*** Supplied data ***

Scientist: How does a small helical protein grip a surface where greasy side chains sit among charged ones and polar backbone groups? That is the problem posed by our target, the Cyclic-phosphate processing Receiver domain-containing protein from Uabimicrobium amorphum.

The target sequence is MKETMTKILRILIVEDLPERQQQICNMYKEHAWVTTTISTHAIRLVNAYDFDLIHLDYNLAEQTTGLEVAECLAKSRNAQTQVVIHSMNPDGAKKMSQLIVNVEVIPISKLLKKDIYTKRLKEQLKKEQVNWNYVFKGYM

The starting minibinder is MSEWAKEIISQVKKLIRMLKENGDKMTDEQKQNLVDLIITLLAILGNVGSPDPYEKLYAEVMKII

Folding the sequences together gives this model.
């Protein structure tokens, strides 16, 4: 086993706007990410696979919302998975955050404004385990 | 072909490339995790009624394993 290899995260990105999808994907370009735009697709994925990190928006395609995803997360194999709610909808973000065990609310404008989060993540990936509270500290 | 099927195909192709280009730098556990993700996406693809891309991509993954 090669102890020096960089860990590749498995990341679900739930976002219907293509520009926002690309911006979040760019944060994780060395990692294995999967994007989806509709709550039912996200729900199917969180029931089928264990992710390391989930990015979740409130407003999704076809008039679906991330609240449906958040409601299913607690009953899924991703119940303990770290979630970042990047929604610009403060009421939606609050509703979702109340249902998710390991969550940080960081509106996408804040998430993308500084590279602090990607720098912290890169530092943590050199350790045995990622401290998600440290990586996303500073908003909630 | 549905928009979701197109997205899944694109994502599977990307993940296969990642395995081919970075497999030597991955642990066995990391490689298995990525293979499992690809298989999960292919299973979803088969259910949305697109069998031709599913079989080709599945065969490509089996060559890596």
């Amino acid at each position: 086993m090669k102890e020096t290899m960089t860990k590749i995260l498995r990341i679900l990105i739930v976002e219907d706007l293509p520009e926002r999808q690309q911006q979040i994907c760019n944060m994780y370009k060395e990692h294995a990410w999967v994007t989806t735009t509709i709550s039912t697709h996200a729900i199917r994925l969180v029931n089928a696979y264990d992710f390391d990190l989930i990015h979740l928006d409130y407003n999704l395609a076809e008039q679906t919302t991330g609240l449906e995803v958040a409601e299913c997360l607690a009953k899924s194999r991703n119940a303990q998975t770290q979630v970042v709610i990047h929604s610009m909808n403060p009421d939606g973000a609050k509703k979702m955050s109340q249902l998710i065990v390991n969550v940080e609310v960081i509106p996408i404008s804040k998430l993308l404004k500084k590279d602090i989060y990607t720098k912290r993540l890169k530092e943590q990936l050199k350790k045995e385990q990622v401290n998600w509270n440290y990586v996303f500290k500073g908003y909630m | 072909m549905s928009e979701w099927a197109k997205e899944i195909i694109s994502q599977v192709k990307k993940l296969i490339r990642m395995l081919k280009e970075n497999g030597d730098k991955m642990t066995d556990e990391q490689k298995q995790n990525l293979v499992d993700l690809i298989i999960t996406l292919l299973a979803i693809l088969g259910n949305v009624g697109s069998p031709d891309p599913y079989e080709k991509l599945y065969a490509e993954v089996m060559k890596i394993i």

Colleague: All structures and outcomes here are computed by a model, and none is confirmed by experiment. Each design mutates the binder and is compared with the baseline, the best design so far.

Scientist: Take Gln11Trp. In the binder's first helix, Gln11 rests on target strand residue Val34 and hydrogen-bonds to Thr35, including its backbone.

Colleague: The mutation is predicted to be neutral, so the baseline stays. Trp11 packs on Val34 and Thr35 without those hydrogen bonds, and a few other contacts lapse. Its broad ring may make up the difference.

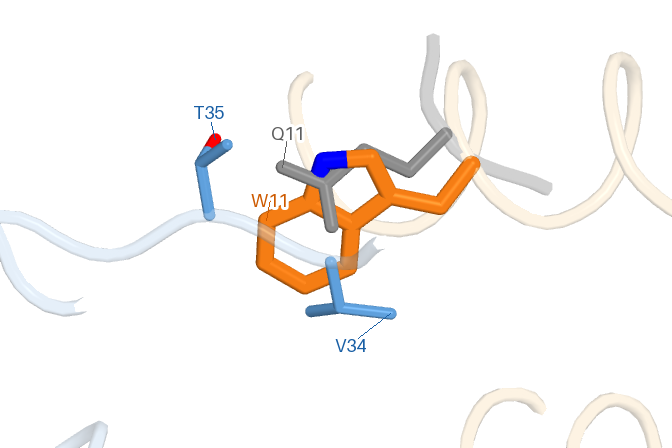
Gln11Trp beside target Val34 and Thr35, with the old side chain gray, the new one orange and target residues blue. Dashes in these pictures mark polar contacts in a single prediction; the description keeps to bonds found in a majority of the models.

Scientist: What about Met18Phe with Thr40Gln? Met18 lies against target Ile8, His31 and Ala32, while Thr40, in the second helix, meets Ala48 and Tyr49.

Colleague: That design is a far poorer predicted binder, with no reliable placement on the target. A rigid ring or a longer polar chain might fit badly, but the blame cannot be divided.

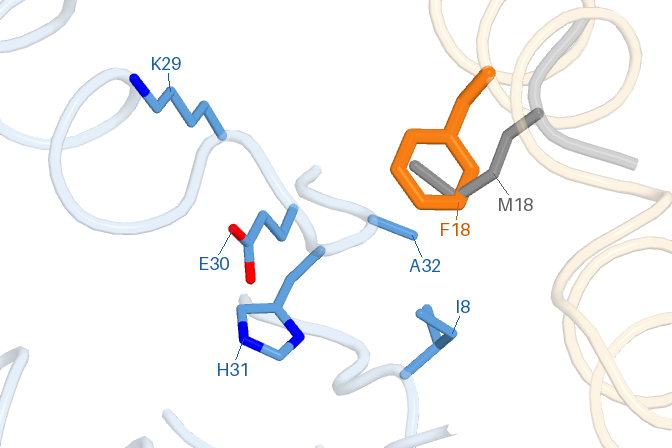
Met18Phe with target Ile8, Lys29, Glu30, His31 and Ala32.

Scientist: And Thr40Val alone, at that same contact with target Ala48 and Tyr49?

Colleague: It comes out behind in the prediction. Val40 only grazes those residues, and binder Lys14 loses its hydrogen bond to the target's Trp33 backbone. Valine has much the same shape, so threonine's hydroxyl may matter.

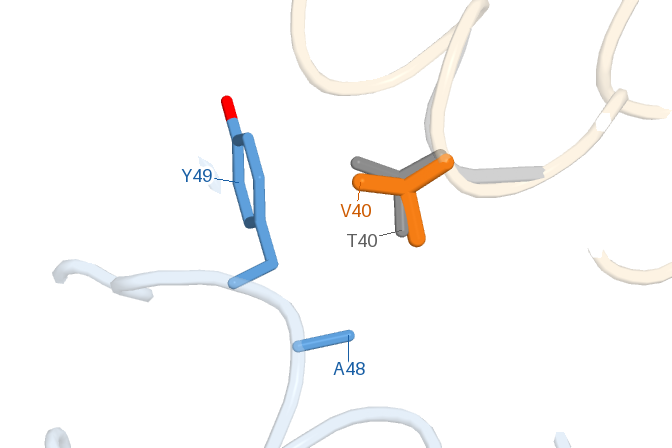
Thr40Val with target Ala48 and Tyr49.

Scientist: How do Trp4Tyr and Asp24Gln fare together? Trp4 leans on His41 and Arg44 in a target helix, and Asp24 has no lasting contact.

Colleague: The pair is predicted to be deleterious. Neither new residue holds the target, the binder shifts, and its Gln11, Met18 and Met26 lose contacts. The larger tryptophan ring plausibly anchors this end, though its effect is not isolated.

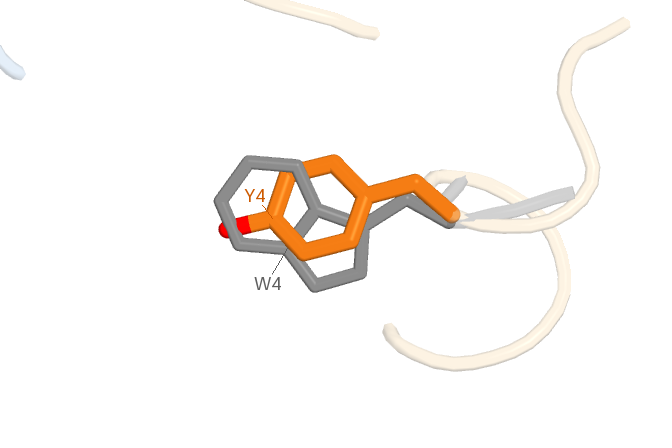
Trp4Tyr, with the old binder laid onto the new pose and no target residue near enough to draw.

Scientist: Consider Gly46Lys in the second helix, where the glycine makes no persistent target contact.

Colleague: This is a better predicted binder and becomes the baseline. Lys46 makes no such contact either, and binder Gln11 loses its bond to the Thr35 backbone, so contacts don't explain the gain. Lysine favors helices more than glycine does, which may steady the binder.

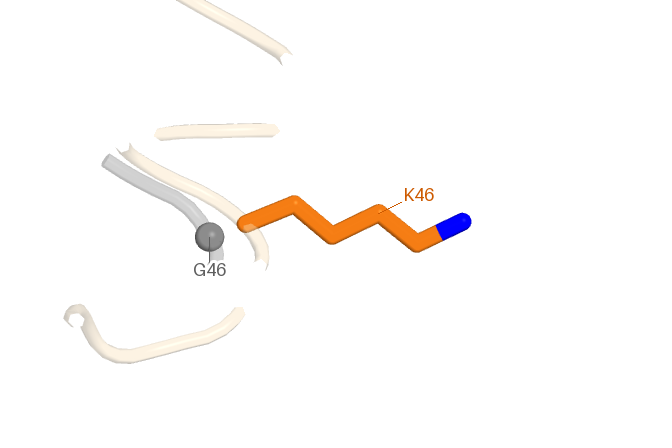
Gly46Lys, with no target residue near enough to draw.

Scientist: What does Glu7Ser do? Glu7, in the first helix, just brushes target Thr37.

*** End of Supplied data ***

What you are asked to do: Read through the data above. Report each line that has the word "residues".

Your solution:
Gln11Trp beside target Val34 and Thr35, with the old side chain gray, the new one orange and target residues blue. Dashes in these pictures mark polar contacts in a single prediction; the description keeps to bonds found in a majority of the models.
Colleague: It comes out behind in the prediction. Val40 only grazes those residues, and binder Lys14 loses its hydrogen bond to the target's Trp33 backbone. Valine has much the same shape, so threonine's hydroxyl may matter.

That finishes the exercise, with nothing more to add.